WHAT IS EXPECTED: Quote the records that follow in full and exactly; leave out the pictures.

━━━ DATA TO EXAMINE ━━━

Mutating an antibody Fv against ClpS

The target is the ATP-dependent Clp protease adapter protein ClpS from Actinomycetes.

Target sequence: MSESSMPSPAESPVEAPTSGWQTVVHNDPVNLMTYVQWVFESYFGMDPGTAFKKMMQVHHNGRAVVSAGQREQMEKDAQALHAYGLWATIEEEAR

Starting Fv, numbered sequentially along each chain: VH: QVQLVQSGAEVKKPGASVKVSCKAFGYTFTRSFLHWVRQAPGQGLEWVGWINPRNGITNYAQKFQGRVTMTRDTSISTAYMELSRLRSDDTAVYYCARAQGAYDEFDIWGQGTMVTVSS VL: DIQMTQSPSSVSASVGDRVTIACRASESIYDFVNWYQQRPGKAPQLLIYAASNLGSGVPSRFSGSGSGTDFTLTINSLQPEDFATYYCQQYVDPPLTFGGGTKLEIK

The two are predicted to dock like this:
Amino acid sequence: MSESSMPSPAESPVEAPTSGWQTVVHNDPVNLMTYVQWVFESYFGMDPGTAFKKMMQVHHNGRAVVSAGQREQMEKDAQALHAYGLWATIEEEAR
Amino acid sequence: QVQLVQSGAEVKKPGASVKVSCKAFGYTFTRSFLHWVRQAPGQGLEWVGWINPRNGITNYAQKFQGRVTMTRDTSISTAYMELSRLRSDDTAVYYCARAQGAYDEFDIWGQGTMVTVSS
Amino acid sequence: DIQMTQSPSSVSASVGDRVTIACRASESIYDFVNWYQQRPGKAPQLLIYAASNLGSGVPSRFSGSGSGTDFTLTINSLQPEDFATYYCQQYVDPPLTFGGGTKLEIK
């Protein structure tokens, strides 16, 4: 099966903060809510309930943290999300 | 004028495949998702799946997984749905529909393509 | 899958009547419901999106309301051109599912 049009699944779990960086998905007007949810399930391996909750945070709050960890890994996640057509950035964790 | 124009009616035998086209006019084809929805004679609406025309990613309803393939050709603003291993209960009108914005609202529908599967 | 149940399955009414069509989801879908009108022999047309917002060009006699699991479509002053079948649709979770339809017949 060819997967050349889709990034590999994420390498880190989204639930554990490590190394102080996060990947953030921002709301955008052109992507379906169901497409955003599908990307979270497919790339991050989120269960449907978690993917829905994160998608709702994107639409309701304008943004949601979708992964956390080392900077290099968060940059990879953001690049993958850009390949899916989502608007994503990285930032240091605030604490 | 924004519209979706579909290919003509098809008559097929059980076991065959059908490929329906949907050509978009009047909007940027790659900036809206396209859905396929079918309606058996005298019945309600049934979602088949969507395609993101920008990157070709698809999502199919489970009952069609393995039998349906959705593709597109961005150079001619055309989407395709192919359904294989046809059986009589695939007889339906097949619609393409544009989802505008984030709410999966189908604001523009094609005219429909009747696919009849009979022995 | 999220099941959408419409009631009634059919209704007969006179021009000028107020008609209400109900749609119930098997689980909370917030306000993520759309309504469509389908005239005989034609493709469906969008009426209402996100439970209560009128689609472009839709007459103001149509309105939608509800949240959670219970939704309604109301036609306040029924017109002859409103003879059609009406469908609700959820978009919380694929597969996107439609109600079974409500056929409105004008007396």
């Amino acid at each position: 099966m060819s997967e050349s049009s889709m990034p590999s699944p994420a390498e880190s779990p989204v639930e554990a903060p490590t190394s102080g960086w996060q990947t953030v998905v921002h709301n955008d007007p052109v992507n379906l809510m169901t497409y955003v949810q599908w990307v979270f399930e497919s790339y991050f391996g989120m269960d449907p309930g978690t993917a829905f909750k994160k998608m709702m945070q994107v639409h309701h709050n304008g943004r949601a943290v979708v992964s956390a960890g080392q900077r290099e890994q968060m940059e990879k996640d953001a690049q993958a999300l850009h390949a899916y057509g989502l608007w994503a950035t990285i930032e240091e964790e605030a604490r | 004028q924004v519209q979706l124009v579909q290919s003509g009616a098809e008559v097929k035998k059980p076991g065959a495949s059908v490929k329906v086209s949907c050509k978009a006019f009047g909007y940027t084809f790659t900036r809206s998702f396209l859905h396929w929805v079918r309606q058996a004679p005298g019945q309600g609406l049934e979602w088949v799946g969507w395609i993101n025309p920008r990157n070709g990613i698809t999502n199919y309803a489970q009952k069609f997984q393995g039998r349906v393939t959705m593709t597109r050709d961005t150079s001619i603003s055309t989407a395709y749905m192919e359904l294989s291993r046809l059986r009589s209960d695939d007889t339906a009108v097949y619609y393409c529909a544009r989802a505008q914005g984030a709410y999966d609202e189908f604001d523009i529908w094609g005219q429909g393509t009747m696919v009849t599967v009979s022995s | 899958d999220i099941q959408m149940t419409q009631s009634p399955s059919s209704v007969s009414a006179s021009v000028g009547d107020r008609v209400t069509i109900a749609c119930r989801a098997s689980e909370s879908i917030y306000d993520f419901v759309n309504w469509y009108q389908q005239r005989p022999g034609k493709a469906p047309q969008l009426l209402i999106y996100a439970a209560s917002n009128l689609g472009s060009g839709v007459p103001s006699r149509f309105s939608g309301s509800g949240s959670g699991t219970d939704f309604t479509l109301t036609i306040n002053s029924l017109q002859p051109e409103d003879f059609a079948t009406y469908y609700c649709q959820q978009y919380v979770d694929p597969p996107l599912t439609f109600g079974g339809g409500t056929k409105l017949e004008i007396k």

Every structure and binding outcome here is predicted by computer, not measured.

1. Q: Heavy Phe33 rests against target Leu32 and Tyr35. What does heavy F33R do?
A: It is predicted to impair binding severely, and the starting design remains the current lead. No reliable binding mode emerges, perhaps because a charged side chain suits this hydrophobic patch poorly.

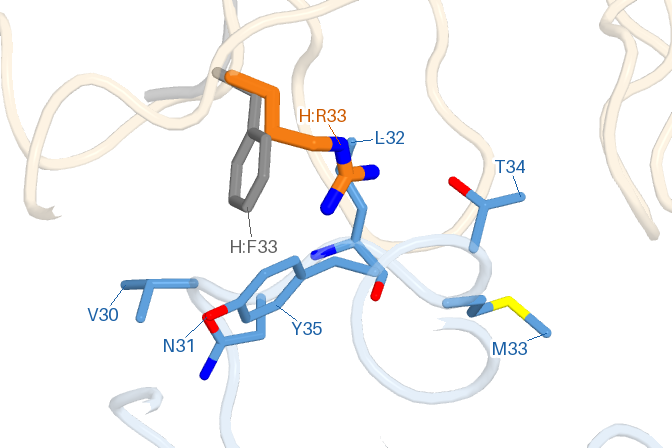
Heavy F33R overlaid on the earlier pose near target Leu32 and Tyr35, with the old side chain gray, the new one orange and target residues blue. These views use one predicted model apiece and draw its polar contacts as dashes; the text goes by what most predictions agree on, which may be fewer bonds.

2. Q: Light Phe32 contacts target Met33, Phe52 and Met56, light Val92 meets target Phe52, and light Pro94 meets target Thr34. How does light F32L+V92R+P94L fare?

━━━

ANSWER TO THE EXERCISE:
Mutating an antibody Fv against ClpS

The target is the ATP-dependent Clp protease adapter protein ClpS from Actinomycetes.

Target sequence: MSESSMPSPAESPVEAPTSGWQTVVHNDPVNLMTYVQWVFESYFGMDPGTAFKKMMQVHHNGRAVVSAGQREQMEKDAQALHAYGLWATIEEEAR

Starting Fv, numbered sequentially along each chain: VH: QVQLVQSGAEVKKPGASVKVSCKAFGYTFTRSFLHWVRQAPGQGLEWVGWINPRNGITNYAQKFQGRVTMTRDTSISTAYMELSRLRSDDTAVYYCARAQGAYDEFDIWGQGTMVTVSS VL: DIQMTQSPSSVSASVGDRVTIACRASESIYDFVNWYQQRPGKAPQLLIYAASNLGSGVPSRFSGSGSGTDFTLTINSLQPEDFATYYCQQYVDPPLTFGGGTKLEIK

The two are predicted to dock like this:
Amino acid sequence: MSESSMPSPAESPVEAPTSGWQTVVHNDPVNLMTYVQWVFESYFGMDPGTAFKKMMQVHHNGRAVVSAGQREQMEKDAQALHAYGLWATIEEEAR
Amino acid sequence: QVQLVQSGAEVKKPGASVKVSCKAFGYTFTRSFLHWVRQAPGQGLEWVGWINPRNGITNYAQKFQGRVTMTRDTSISTAYMELSRLRSDDTAVYYCARAQGAYDEFDIWGQGTMVTVSS
Amino acid sequence: DIQMTQSPSSVSASVGDRVTIACRASESIYDFVNWYQQRPGKAPQLLIYAASNLGSGVPSRFSGSGSGTDFTLTINSLQPEDFATYYCQQYVDPPLTFGGGTKLEIK
């Protein structure tokens, strides 16, 4: 099966903060809510309930943290999300 | 004028495949998702799946997984749905529909393509 | 899958009547419901999106309301051109599912 049009699944779990960086998905007007949810399930391996909750945070709050960890890994996640057509950035964790 | 124009009616035998086209006019084809929805004679609406025309990613309803393939050709603003291993209960009108914005609202529908599967 | 149940399955009414069509989801879908009108022999047309917002060009006699699991479509002053079948649709979770339809017949 060819997967050349889709990034590999994420390498880190989204639930554990490590190394102080996060990947953030921002709301955008052109992507379906169901497409955003599908990307979270497919790339991050989120269960449907978690993917829905994160998608709702994107639409309701304008943004949601979708992964956390080392900077290099968060940059990879953001690049993958850009390949899916989502608007994503990285930032240091605030604490 | 924004519209979706579909290919003509098809008559097929059980076991065959059908490929329906949907050509978009009047909007940027790659900036809206396209859905396929079918309606058996005298019945309600049934979602088949969507395609993101920008990157070709698809999502199919489970009952069609393995039998349906959705593709597109961005150079001619055309989407395709192919359904294989046809059986009589695939007889339906097949619609393409544009989802505008984030709410999966189908604001523009094609005219429909009747696919009849009979022995 | 999220099941959408419409009631009634059919209704007969006179021009000028107020008609209400109900749609119930098997689980909370917030306000993520759309309504469509389908005239005989034609493709469906969008009426209402996100439970209560009128689609472009839709007459103001149509309105939608509800949240959670219970939704309604109301036609306040029924017109002859409103003879059609009406469908609700959820978009919380694929597969996107439609109600079974409500056929409105004008007396």
């Amino acid at each position: 099966m060819s997967e050349s049009s889709m990034p590999s699944p994420a390498e880190s779990p989204v639930e554990a903060p490590t190394s102080g960086w996060q990947t953030v998905v921002h709301n955008d007007p052109v992507n379906l809510m169901t497409y955003v949810q599908w990307v979270f399930e497919s790339y991050f391996g989120m269960d449907p309930g978690t993917a829905f909750k994160k998608m709702m945070q994107v639409h309701h709050n304008g943004r949601a943290v979708v992964s956390a960890g080392q900077r290099e890994q968060m940059e990879k996640d953001a690049q993958a999300l850009h390949a899916y057509g989502l608007w994503a950035t990285i930032e240091e964790e605030a604490r | 004028q924004v519209q979706l124009v579909q290919s003509g009616a098809e008559v097929k035998k059980p076991g065959a495949s059908v490929k329906v086209s949907c050509k978009a006019f009047g909007y940027t084809f790659t900036r809206s998702f396209l859905h396929w929805v079918r309606q058996a004679p005298g019945q309600g609406l049934e979602w088949v799946g969507w395609i993101n025309p920008r990157n070709g990613i698809t999502n199919y309803a489970q009952k069609f997984q393995g039998r349906v393939t959705m593709t597109r050709d961005t150079s001619i603003s055309t989407a395709y749905m192919e359904l294989s291993r046809l059986r009589s209960d695939d007889t339906a009108v097949y619609y393409c529909a544009r989802a505008q914005g984030a709410y999966d609202e189908f604001d523009i529908w094609g005219q429909g393509t009747m696919v009849t599967v009979s022995s | 899958d999220i099941q959408m149940t419409q009631s009634p399955s059919s209704v007969s009414a006179s021009v000028g009547d107020r008609v209400t069509i109900a749609c119930r989801a098997s689980e909370s879908i917030y306000d993520f419901v759309n309504w469509y009108q389908q005239r005989p022999g034609k493709a469906p047309q969008l009426l209402i999106y996100a439970a209560s917002n009128l689609g472009s060009g839709v007459p103001s006699r149509f309105s939608g309301s509800g949240s959670g699991t219970d939704f309604t479509l109301t036609i306040n002053s029924l017109q002859p051109e409103d003879f059609a079948t009406y469908y609700c649709q959820q978009y919380v979770d694929p597969p996107l599912t439609f109600g079974g339809g409500t056929k409105l017949e004008i007396k």

Every structure and binding outcome here is predicted by computer, not measured.

1. Q: Heavy Phe33 rests against target Leu32 and Tyr35. What does heavy F33R do?
A: It is predicted to impair binding severely, and the starting design remains the current lead. No reliable binding mode emerges, perhaps because a charged side chain suits this hydrophobic patch poorly.

Heavy F33R overlaid on the earlier pose near target Leu32 and Tyr35, with the old side chain gray, the new one orange and target residues blue. These views use one predicted model apiece and draw its polar contacts as dashes; the text goes by what most predictions agree on, which may be fewer bonds.

2. Q: Light Phe32 contacts target Met33, Phe52 and Met56, light Val92 meets target Phe52, and light Pro94 meets target Thr34. How does light F32L+V92R+P94L fare?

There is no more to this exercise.